Concerns About Migrant Hatred

Concerns about migrant hatred

Park Jeong-hyeong, Korea Migrant Human Rights Center

Recently, media reports on ‘crimes against migrants’ have been increasing. In addition to reporting, the government is also announcing countermeasures against migrant crimes. It seems to have started with two murders in Suwon at the end of last year. The perpetrator was a migrant from China and was an undocumented resident (‘illegal resident’).

Crime prevention and enforcement is a matter of course. However, the media and government’s awareness and response to ‘crimes against migrants’ are moving in an illogical and dangerous direction. This can be seen in the press release released by the government on the 5th of last month as the result of the National Policy Coordination Meeting presided over by the Prime Minister’s Office.

The title of the press release was ‘Government expands crackdown on illegal immigrants to prevent foreign crimes!’ As the title suggests, the government’s perception is that ‘illegal immigrants cause crime’. This logic leads to the conclusion that ‘reducing illegal immigrants will reduce foreign crime’. Is this really the correct scheme?

No evidence can be found, not even in government press releases, that ‘illegal immigrants’ cause more crime than ‘legal immigrants’. The increase in crime by migrants is a phenomenon that follows the increase in migrants. Also, it is easy to find statistical data that the crime rate by migrants is much lower than that by Koreans. It is not logical to solve the increase in violent crimes by migrants by expanding the crackdown on ‘illegal residents’.

Why did the government come up with a scheme that can show that it is illogical if you think a little bit about it as a solution? Intentionally or unintentionally, the government’s responsibility is on the migrants. Migrant human rights groups have pointed out countless times that undocumented migrants are being mass produced due to government policies that do not guarantee the basic safety and human rights of migrants.

If ‘illegal immigrants’ increase violent crime as the government recognizes, the most fundamental solution is to fix the anti-human rights system that produces ‘illegal immigrants’. If you do that, you can prevent a situation in which you cannot solve your injustice within the system and have no choice but to run away from your workplace and home and become a potential ‘illegal resident’. Nevertheless, the government’s announcement is filled with monitoring and punishment, such as strengthening visa issuance, immigration screening, and crackdown on ‘illegal residents’.
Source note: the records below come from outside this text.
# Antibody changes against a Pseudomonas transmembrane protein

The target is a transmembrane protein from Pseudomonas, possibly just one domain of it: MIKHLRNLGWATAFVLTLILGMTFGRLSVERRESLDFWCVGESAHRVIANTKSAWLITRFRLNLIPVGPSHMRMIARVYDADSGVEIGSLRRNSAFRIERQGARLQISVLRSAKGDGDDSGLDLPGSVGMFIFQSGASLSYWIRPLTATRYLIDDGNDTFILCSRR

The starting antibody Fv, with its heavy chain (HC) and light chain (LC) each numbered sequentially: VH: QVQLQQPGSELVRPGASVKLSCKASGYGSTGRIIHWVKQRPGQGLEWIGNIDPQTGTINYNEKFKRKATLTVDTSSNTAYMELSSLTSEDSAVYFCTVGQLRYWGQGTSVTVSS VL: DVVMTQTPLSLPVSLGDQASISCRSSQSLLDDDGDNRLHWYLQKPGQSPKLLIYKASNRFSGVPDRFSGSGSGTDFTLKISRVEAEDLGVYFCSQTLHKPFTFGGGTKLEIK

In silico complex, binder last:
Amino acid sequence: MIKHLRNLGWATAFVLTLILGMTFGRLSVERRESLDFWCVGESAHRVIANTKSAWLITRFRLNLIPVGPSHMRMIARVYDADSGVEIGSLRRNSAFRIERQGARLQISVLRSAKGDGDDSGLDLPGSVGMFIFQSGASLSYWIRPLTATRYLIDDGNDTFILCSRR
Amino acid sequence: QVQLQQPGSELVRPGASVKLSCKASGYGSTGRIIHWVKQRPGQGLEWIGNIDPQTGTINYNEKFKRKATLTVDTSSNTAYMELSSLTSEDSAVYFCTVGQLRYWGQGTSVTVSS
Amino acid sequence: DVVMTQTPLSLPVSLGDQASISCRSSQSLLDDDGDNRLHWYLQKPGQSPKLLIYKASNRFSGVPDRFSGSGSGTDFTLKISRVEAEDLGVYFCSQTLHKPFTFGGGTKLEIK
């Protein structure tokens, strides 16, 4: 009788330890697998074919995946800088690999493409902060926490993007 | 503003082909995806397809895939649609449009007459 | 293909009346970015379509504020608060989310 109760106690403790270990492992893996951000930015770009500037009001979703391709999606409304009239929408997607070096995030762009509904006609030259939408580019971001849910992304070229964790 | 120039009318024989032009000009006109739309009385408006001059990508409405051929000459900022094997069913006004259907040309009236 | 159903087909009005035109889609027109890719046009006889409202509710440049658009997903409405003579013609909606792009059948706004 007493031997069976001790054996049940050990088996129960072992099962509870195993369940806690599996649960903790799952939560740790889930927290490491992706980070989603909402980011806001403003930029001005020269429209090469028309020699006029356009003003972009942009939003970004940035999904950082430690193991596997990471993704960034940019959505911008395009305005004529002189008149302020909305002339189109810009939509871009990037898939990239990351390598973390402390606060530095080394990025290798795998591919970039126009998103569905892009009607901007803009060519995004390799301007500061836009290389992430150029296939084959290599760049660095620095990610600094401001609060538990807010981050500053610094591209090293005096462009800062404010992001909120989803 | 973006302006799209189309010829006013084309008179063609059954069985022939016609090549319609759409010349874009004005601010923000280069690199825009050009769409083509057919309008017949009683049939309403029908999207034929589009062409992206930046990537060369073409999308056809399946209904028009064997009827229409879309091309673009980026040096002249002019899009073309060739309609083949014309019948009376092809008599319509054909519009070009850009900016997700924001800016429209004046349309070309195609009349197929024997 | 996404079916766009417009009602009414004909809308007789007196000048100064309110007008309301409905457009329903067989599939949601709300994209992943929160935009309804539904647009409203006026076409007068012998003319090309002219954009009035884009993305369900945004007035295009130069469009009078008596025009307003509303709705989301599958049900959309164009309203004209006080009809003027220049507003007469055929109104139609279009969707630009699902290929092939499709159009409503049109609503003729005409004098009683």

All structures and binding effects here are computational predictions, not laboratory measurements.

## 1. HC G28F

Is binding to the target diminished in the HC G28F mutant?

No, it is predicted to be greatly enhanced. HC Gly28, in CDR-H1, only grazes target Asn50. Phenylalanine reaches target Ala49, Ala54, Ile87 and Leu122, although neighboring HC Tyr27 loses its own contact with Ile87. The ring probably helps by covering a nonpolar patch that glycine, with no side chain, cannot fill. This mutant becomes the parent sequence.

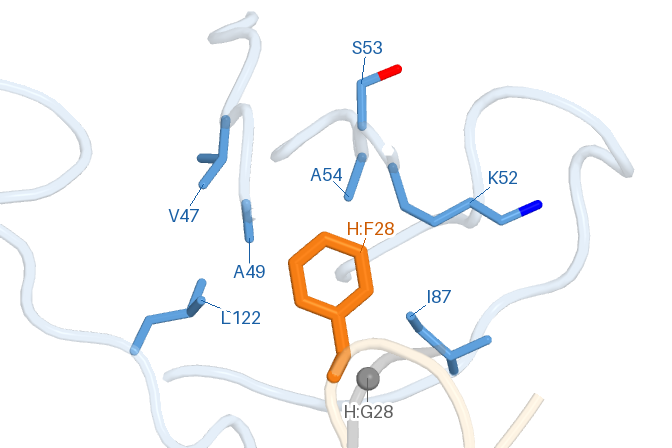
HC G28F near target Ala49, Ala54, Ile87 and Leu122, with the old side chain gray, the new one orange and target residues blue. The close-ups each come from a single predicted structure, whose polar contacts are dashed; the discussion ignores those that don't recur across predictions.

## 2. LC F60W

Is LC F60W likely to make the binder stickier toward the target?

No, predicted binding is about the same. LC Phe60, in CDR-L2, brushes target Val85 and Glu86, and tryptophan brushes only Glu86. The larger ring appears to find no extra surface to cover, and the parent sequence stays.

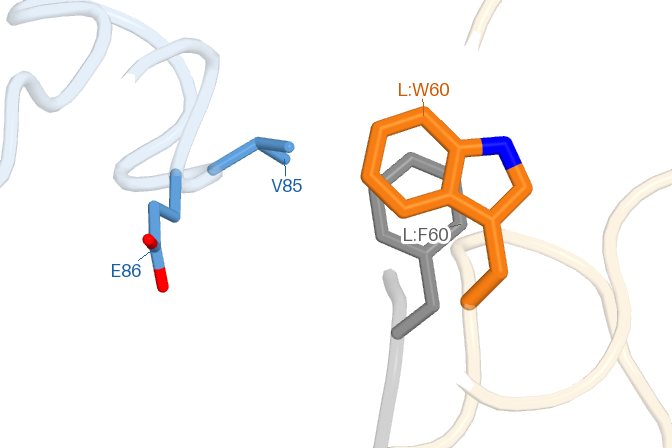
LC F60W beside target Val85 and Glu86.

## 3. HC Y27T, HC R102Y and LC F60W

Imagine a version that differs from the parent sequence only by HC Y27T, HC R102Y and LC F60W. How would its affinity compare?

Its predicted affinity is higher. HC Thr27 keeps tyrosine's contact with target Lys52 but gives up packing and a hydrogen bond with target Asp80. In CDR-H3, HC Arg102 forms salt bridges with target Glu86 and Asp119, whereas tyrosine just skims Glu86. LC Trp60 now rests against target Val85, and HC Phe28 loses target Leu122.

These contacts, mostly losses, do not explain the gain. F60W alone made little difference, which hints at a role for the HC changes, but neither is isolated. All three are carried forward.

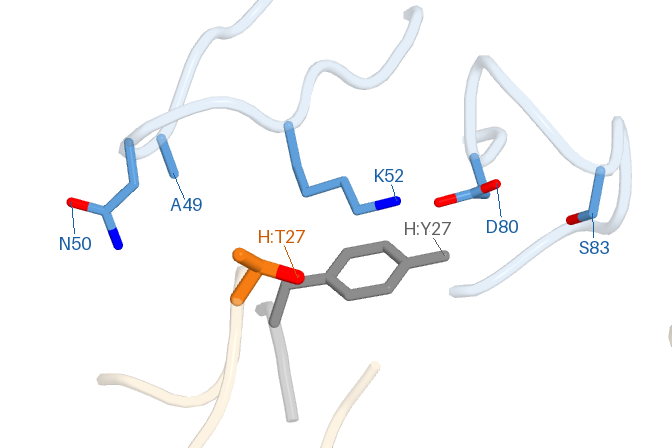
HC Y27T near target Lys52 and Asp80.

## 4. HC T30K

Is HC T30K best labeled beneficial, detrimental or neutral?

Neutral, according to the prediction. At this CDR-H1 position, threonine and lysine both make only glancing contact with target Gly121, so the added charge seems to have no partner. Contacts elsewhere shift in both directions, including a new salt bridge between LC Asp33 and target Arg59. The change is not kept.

The concrete measures proposed by the government are even more worrisome. Its contents are to designate and manage areas densely populated by foreigners, and to distribute leaflets on ‘Prevention of Illegal Employment and Reporting of Illegal Residents’ to employers and local residents. Suwon City had already announced that it would search for ‘illegal residents’ by conducting a full investigation of immigrants after two murders. Let’s think about it. Is it the ‘healthy multicultural society’ that the government is constantly talking about in a society in which a neighbor living next door, or a colleague I work with, suspects that they are ‘illegal aliens’, is afraid of committing a crime, and reports to arrest them?

In the end, the awareness and reporting behavior of the government and media focused on ‘crime of illegal immigrants’ is increasing the phobia of migrants. It is not easy for migrants to voice their voices in our society. In particular, ‘illegal residents’ are becoming ‘people who do not have the right to speak’. No one cares why they became undocumented residents. Since they cannot speak, they are too easily turned into the source of crime. In this structure, migrants cannot become equal neighbors.